## REQUIRED WORK
The word "MDERAREYQEIIDKIERRLDRDIAEAAKTSAEEEADLRFLKRRTMEGLRKDLREYEEEERRRSGQ" occurs in some lines of the data. Return each such line.

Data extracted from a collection
»»
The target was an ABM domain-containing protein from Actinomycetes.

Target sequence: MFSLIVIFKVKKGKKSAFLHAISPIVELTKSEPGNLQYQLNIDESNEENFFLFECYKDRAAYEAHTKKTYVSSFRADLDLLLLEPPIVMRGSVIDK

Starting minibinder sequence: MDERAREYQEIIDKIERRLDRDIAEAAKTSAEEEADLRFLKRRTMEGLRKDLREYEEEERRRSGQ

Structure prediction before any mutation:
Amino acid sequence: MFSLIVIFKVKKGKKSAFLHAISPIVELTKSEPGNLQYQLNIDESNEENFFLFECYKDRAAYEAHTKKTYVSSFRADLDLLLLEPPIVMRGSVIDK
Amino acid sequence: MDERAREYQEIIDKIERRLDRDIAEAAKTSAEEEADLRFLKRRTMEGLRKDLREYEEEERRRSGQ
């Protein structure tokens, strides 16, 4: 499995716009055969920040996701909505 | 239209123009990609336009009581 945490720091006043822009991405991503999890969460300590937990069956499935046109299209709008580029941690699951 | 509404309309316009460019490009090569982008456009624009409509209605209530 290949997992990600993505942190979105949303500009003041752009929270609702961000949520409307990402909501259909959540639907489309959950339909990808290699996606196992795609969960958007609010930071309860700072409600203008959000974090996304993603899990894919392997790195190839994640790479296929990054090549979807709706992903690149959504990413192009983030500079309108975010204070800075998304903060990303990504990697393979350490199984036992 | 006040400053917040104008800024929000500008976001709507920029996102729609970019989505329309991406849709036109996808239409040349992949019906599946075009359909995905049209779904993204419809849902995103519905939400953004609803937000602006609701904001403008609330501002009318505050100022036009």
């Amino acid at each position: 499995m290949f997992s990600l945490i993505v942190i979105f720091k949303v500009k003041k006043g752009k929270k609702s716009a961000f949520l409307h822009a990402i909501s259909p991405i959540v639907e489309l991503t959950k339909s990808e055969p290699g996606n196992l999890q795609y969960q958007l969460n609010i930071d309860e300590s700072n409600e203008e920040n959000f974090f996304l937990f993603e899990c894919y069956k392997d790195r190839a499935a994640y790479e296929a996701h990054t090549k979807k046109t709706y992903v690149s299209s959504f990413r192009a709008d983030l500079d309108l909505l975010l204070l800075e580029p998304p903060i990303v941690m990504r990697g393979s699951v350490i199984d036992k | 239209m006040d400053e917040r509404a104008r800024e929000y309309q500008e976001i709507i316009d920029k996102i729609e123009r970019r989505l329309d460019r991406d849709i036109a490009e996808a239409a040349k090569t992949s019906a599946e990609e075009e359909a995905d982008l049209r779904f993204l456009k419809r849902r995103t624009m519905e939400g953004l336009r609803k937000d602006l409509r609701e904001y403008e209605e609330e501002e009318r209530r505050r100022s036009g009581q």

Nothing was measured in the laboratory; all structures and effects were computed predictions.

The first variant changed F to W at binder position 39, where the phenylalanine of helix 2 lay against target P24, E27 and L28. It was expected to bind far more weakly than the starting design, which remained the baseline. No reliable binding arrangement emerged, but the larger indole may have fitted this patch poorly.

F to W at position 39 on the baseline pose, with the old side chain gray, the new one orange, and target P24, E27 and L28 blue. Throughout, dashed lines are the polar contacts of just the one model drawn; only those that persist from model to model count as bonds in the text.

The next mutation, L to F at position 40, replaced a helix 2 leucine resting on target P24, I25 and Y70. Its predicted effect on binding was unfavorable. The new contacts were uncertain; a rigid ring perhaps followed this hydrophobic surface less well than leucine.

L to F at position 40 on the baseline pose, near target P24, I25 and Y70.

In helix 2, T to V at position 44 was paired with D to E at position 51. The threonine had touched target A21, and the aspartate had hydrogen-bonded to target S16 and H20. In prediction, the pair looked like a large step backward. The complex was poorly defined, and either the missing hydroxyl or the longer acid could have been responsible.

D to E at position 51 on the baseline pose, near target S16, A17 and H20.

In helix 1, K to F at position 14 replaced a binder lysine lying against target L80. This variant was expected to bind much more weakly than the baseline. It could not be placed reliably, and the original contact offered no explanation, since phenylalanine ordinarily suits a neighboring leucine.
««
## YOUR SOLUTION
Starting minibinder sequence: MDERAREYQEIIDKIERRLDRDIAEAAKTSAEEEADLRFLKRRTMEGLRKDLREYEEEERRRSGQ
Amino acid sequence: MDERAREYQEIIDKIERRLDRDIAEAAKTSAEEEADLRFLKRRTMEGLRKDLREYEEEERRRSGQ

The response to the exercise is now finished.